> [WHAT IS BEING ASKED] Write down exactly the lines of the records below, beginning with the first and ending with the line that includes "In silico complex, binder".

Records drawn from a dataset:
--------------------------------------------------

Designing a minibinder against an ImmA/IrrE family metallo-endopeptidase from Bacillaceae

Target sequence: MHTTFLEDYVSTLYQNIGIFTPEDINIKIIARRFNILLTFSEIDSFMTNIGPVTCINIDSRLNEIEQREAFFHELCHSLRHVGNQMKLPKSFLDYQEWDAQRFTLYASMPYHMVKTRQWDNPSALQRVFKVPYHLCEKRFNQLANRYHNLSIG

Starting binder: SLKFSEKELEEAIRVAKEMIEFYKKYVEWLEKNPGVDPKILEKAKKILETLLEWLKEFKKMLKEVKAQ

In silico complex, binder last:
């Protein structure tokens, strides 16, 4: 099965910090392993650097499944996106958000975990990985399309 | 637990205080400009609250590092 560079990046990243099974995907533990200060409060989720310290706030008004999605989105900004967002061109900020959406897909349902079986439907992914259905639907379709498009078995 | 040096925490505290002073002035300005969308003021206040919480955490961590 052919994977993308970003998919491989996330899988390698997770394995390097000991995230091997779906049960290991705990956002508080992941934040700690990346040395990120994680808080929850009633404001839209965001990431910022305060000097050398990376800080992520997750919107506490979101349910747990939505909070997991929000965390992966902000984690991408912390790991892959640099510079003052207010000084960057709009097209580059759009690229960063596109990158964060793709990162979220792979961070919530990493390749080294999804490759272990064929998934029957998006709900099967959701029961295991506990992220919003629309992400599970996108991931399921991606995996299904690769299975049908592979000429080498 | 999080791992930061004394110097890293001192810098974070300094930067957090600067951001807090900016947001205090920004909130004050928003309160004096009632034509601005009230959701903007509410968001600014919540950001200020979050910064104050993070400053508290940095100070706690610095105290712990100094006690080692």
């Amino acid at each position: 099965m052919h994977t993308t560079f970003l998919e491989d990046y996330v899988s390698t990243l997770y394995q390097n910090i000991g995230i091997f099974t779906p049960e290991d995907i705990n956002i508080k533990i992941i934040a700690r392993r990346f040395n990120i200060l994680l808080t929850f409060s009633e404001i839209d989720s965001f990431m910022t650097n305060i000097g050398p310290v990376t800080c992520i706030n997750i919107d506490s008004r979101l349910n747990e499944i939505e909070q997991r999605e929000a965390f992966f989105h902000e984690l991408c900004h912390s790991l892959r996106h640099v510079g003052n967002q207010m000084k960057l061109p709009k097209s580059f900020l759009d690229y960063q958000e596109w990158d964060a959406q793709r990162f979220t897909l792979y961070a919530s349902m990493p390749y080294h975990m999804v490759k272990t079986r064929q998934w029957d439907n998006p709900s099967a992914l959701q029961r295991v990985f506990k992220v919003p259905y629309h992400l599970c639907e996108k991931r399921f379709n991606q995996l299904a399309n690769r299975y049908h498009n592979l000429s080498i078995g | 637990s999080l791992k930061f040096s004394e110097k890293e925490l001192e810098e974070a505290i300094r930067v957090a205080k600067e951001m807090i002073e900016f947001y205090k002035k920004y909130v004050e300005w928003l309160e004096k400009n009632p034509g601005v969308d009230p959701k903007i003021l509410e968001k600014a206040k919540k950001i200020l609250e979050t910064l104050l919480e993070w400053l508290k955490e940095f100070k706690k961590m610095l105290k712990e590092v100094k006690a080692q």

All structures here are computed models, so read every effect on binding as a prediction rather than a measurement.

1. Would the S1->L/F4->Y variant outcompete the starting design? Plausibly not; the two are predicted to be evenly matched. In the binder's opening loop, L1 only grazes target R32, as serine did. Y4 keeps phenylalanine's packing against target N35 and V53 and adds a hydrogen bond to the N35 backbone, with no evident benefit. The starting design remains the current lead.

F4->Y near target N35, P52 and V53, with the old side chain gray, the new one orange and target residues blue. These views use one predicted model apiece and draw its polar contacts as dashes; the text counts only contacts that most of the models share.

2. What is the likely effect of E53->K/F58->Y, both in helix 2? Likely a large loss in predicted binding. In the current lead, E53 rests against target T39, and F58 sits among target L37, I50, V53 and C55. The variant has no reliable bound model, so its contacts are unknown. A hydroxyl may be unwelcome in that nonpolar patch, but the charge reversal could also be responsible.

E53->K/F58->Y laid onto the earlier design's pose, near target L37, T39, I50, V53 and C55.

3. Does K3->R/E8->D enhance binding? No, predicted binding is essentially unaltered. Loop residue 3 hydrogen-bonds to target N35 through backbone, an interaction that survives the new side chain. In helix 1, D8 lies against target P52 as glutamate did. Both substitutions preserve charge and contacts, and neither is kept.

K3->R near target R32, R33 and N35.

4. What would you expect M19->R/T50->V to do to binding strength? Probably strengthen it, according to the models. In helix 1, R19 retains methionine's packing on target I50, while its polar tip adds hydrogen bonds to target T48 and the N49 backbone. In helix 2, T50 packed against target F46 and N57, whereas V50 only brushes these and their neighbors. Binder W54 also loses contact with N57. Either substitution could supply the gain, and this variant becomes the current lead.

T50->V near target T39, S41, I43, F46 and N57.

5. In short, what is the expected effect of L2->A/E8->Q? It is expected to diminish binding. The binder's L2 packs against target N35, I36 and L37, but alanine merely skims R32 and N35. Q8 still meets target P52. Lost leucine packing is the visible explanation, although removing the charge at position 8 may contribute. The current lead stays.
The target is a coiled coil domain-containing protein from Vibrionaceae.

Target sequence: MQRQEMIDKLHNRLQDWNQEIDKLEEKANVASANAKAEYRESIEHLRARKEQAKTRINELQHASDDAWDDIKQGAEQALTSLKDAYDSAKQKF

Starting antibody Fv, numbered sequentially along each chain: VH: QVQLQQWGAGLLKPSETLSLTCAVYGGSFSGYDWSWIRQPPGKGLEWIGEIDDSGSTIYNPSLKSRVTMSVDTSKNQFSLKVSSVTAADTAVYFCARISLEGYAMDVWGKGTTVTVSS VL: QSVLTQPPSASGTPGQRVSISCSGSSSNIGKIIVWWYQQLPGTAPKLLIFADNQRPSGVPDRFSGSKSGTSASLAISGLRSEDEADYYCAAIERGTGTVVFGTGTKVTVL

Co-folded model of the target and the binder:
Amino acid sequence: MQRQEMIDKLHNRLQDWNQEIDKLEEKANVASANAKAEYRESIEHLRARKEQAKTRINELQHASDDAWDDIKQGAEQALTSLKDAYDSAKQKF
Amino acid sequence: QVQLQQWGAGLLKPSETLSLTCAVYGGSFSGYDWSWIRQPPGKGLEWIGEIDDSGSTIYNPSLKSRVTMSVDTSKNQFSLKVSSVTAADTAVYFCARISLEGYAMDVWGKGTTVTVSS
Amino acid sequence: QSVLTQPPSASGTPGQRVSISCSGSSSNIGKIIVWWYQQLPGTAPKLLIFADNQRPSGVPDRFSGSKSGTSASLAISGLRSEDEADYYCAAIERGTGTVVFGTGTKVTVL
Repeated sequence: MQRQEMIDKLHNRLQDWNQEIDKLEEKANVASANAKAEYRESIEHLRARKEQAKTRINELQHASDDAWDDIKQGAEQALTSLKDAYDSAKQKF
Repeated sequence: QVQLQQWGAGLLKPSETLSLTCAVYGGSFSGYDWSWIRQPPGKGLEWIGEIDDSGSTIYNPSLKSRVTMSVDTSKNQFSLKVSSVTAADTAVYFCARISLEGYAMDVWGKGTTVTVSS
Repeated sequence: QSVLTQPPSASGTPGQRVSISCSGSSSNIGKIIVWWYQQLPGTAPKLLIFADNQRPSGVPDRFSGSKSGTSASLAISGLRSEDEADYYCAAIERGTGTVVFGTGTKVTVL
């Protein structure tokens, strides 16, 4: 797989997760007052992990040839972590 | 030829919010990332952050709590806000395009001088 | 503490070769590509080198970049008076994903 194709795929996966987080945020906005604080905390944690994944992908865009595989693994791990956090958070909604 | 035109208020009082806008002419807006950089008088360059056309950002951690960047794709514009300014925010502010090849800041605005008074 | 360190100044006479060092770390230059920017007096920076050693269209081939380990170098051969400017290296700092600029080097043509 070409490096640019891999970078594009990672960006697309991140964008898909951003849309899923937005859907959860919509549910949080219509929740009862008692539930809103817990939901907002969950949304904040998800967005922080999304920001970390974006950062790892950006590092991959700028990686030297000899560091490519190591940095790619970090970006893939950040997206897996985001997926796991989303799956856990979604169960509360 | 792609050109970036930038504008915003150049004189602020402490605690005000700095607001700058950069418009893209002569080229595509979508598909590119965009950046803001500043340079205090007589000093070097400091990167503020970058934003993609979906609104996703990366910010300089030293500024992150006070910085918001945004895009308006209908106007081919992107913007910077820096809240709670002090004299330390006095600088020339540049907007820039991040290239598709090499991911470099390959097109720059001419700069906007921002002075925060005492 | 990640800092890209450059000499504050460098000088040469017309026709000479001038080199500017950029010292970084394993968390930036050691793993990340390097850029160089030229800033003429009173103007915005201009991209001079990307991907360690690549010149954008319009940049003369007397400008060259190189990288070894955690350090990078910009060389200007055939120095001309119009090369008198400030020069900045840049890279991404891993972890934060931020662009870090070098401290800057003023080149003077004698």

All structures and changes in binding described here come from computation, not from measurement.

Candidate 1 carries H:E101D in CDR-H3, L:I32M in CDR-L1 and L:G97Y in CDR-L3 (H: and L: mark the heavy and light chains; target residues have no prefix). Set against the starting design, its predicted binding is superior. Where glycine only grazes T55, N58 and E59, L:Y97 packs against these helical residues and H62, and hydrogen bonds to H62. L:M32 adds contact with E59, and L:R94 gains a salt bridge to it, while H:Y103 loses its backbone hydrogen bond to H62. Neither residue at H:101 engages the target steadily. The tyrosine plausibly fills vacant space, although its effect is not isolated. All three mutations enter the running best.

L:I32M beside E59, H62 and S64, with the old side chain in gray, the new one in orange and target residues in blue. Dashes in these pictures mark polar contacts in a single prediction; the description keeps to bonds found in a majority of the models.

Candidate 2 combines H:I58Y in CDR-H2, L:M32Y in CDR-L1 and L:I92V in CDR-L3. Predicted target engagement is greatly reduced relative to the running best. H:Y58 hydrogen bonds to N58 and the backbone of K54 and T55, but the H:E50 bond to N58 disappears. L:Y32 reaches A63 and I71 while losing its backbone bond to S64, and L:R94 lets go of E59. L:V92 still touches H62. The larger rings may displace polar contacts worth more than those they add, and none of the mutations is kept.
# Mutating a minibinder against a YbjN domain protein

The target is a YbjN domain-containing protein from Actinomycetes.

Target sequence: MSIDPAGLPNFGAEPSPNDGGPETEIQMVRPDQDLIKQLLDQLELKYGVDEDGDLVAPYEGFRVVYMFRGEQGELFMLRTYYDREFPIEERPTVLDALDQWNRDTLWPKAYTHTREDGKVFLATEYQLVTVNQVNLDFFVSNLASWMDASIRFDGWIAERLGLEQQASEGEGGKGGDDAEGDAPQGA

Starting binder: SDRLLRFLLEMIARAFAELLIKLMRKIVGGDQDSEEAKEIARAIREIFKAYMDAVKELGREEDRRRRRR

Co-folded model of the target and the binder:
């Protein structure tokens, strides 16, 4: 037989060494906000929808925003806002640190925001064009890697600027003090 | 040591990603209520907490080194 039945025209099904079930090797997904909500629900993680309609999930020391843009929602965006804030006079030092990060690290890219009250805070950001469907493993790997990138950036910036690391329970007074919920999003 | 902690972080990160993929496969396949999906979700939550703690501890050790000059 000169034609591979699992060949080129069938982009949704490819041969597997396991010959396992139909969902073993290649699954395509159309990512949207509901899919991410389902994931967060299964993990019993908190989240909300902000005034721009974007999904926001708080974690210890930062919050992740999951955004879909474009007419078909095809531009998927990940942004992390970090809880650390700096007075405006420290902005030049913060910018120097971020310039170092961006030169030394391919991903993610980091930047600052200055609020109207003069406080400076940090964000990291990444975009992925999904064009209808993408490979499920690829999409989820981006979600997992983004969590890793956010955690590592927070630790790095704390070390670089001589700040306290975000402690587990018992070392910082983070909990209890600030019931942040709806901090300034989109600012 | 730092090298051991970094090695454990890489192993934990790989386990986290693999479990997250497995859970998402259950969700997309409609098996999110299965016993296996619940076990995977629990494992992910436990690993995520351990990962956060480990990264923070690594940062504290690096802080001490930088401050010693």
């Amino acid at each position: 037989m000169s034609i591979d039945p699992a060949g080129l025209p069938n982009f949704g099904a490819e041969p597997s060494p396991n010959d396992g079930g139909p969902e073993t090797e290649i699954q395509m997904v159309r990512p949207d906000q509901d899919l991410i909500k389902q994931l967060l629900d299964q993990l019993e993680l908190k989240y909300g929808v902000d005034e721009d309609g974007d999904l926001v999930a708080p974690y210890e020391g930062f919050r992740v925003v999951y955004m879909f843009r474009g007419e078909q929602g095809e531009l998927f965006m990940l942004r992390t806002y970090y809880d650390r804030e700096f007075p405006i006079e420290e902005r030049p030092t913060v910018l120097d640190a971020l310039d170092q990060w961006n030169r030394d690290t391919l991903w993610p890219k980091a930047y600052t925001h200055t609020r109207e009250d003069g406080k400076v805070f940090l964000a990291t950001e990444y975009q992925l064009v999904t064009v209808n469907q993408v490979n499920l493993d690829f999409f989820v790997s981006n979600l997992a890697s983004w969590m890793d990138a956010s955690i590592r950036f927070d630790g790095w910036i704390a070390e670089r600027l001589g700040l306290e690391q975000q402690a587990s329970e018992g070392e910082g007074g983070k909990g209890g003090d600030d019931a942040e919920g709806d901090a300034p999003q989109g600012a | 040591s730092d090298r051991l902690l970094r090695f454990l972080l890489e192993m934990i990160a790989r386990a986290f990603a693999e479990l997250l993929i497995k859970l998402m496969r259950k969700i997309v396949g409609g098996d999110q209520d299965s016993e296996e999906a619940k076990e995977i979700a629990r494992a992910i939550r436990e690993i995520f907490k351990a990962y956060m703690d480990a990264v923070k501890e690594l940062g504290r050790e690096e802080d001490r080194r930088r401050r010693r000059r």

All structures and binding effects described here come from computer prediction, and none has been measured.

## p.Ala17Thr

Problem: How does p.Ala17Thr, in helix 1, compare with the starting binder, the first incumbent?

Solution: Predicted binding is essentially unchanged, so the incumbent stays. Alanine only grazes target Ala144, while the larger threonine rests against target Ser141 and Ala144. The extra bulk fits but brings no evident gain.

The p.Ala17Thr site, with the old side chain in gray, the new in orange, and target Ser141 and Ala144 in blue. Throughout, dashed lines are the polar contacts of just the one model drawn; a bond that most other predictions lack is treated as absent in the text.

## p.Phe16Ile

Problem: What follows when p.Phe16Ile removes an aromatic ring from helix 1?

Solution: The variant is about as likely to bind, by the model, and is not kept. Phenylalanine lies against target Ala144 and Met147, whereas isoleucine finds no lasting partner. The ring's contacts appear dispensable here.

--------------------------------------------------

> [SOLVED EXERCISE]
Designing a minibinder against an ImmA/IrrE family metallo-endopeptidase from Bacillaceae

Target sequence: MHTTFLEDYVSTLYQNIGIFTPEDINIKIIARRFNILLTFSEIDSFMTNIGPVTCINIDSRLNEIEQREAFFHELCHSLRHVGNQMKLPKSFLDYQEWDAQRFTLYASMPYHMVKTRQWDNPSALQRVFKVPYHLCEKRFNQLANRYHNLSIG

Starting binder: SLKFSEKELEEAIRVAKEMIEFYKKYVEWLEKNPGVDPKILEKAKKILETLLEWLKEFKKMLKEVKAQ

In silico complex, binder last:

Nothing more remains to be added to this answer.